Registered: 01/18/13
Posts: 108
Doing a custom DSP and FPGA Setup would require a much higher volume production run than you'd get for DPs

In sub 20,000k runs even a standard analog devices blackfin DSP is $20 and most silicon manufacturers won't even talk to you (call us when you want a million +) a capable sharc or tigersharc will be above $50 or even $100.

Thats for a single DSP core.

a capable xilinx FPGA core would also cost you roughly $50 to $100

This doesn't include any of the parts that actually make up the PCB of the piano and it probably still wouldn't get you anywhere near the performance of the i5.

Such a custom made board would probably be around $500 for the complete bill of materials or twice that if you want anything close to PC specs.

So you'd have to retail the finished PCB alone for three times that to come up with even a slight profit margin.

Then you'd still have no knobs and buttons, no enclosure, no action, no display and no software.

So you end up with a device that may be close to the performance necessary to run a pianoteq model at about the price of a V-grand

DSP setups are not about max performance it's about comparable performance for less, less heat, less money, less overhead less pcb space.

It can be cheaper if we're talking about decent economies of scale but you'd still only be able to match the core2duo's performance for a higher price but less complexity and less power consumption, smaller form factor. But also less memory bandwidth and less overall memory.

Also diffentials are hard even for floating point DSPs and might even be more taxing than video filtering/analysis and en-/ decoding. DCTs and FFTs are usually builtins, complex differentual equations are less common though so not that readily supported. (I assume your algorithm does encoding and video analysis/processing in the frequency and time/ spacial dimensions)

For me a current quad core as recommended platform falls under 'computationally expensive' especially when the result is so underwhelming. To match the power of your state of the art 12 core would be prohibitively expensive to do with a custom DSP setup. Look at abject failures like the alpha that will sell for a MSRP of $30000 if it ever gets made.

this also assumes that the modelling algorithms are as easily parallelizable as picture/video analysis/processing algos and can use all of the cores.

It's not only about what's available it's also about cost. Nobody will build a DP that could run current state of the art models if the price would be too high, that's because nobody would buy it.

Even devices like the V-Grand are enthusiast instruments for a very small demo.

That doesn't mean it also could be about the quality of the models.
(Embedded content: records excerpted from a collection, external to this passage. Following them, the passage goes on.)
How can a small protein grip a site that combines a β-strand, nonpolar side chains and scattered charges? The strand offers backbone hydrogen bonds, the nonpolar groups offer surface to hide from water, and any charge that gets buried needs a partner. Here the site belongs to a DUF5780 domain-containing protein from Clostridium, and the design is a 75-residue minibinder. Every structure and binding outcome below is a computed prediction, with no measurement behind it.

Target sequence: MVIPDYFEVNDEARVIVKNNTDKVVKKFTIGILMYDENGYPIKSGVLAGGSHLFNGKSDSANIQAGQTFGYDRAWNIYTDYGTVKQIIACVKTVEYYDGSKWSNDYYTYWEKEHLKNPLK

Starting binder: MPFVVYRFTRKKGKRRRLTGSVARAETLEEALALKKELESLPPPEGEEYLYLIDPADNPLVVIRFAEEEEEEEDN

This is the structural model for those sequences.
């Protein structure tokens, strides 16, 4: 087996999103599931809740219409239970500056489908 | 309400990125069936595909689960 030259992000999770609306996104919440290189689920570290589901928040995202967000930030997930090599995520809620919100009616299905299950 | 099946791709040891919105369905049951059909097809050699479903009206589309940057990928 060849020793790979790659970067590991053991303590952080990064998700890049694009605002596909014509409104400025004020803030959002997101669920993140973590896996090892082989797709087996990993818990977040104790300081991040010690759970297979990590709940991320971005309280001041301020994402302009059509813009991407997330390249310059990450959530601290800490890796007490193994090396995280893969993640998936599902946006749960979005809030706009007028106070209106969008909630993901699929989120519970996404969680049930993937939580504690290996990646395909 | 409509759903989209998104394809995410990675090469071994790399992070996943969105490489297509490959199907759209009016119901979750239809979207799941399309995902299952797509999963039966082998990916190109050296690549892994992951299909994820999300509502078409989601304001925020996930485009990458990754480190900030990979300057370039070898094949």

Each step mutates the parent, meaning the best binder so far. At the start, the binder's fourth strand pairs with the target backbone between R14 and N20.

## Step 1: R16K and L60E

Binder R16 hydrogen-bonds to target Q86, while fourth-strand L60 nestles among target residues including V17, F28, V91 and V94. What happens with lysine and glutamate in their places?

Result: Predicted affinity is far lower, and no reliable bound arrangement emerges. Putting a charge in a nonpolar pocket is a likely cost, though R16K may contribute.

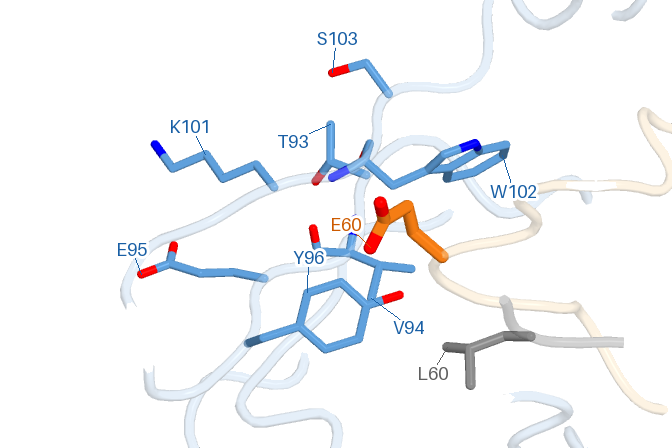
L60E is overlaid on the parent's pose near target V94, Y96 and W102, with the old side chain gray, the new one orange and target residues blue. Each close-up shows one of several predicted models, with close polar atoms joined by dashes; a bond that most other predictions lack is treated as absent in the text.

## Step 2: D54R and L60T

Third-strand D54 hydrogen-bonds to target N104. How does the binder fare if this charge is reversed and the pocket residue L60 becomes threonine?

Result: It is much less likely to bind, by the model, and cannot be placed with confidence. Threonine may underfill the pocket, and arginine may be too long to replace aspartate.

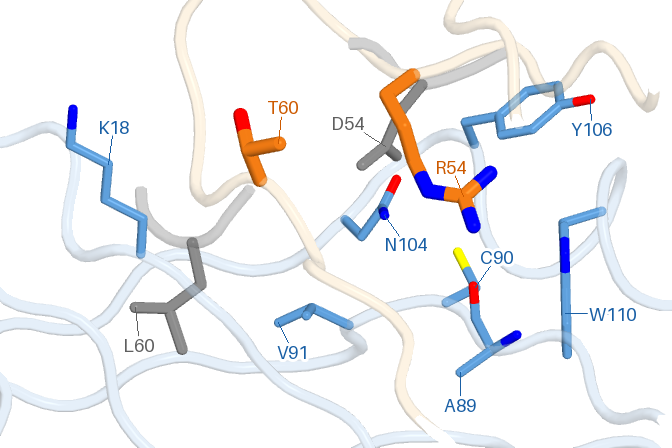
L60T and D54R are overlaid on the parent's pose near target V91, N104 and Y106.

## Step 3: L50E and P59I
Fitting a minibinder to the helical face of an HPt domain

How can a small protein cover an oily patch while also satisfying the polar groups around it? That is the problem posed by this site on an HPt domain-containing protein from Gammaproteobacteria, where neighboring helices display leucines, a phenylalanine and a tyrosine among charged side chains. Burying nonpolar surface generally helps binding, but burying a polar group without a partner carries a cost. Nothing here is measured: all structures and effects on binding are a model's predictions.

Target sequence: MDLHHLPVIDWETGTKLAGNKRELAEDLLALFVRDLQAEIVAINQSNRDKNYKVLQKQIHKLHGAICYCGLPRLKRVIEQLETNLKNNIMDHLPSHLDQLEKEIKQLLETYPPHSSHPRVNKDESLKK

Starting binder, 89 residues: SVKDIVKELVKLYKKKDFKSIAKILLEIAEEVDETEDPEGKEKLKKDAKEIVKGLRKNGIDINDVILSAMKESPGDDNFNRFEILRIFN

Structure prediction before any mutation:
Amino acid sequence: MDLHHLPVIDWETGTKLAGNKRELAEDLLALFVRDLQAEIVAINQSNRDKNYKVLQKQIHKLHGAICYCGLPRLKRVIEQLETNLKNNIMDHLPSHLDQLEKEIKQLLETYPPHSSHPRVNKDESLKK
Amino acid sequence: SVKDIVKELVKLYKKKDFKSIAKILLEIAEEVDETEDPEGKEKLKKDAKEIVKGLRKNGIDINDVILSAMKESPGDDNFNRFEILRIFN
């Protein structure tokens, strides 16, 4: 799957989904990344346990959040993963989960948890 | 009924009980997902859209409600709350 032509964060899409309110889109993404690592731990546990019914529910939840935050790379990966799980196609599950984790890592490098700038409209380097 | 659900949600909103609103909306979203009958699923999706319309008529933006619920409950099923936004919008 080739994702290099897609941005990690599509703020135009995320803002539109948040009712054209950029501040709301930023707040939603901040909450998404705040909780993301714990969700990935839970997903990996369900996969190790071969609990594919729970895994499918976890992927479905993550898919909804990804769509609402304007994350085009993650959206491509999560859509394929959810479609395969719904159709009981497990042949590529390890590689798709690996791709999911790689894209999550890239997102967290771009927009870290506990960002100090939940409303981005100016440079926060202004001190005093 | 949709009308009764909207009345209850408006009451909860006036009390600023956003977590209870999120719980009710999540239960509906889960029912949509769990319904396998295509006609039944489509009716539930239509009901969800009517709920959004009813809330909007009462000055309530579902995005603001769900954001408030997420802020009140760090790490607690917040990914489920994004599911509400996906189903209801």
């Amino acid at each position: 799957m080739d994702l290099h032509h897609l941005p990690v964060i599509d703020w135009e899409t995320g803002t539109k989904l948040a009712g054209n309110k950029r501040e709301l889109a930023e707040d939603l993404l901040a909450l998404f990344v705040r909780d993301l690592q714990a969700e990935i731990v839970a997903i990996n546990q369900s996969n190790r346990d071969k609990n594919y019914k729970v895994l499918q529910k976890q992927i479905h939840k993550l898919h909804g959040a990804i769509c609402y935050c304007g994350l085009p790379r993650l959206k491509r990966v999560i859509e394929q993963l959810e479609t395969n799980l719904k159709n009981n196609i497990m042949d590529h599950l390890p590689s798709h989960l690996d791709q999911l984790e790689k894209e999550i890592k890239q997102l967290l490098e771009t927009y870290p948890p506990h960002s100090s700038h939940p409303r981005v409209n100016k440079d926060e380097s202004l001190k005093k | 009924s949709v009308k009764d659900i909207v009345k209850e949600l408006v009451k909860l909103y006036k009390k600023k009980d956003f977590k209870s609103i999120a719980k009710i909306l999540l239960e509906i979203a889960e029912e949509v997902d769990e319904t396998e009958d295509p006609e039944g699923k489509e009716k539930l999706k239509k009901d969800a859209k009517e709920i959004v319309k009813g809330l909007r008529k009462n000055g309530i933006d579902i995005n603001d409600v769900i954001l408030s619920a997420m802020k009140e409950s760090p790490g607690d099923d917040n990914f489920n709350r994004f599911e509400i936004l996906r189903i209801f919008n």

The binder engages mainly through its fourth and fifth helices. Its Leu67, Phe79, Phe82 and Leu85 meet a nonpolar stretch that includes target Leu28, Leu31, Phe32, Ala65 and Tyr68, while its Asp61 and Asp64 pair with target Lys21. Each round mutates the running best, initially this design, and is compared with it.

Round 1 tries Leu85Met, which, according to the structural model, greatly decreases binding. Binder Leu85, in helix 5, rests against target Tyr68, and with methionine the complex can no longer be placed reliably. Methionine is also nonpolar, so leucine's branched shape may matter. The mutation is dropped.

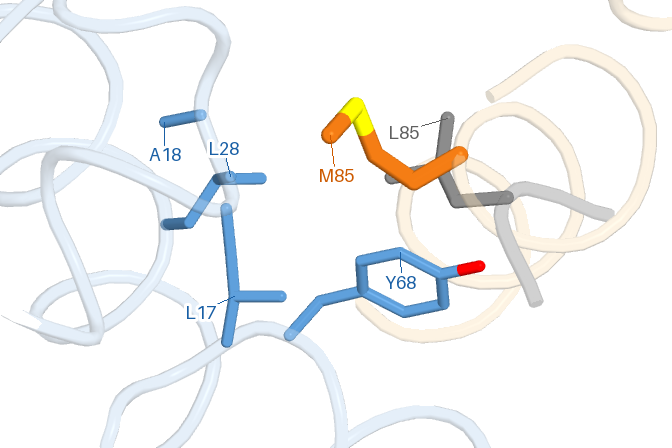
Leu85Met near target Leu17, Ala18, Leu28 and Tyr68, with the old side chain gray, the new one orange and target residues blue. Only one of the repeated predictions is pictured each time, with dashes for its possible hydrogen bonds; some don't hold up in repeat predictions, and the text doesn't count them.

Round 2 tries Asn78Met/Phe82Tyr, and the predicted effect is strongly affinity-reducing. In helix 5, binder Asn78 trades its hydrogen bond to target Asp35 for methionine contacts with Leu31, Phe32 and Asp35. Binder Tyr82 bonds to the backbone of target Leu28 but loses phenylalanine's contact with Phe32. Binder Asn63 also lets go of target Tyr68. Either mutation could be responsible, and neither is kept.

The $1000 question is though, are the models the way they are because of their lack of maturity (possible and probable) or are the models that way because it's the best you can do on current hardware?

Recomending a decent quadcore but only 256 megs of ram smells like the CPU is the bottleneck here ( I'd guess it's an NP hard problem or at least exponential time)

My opinion is that it's both column A and column B.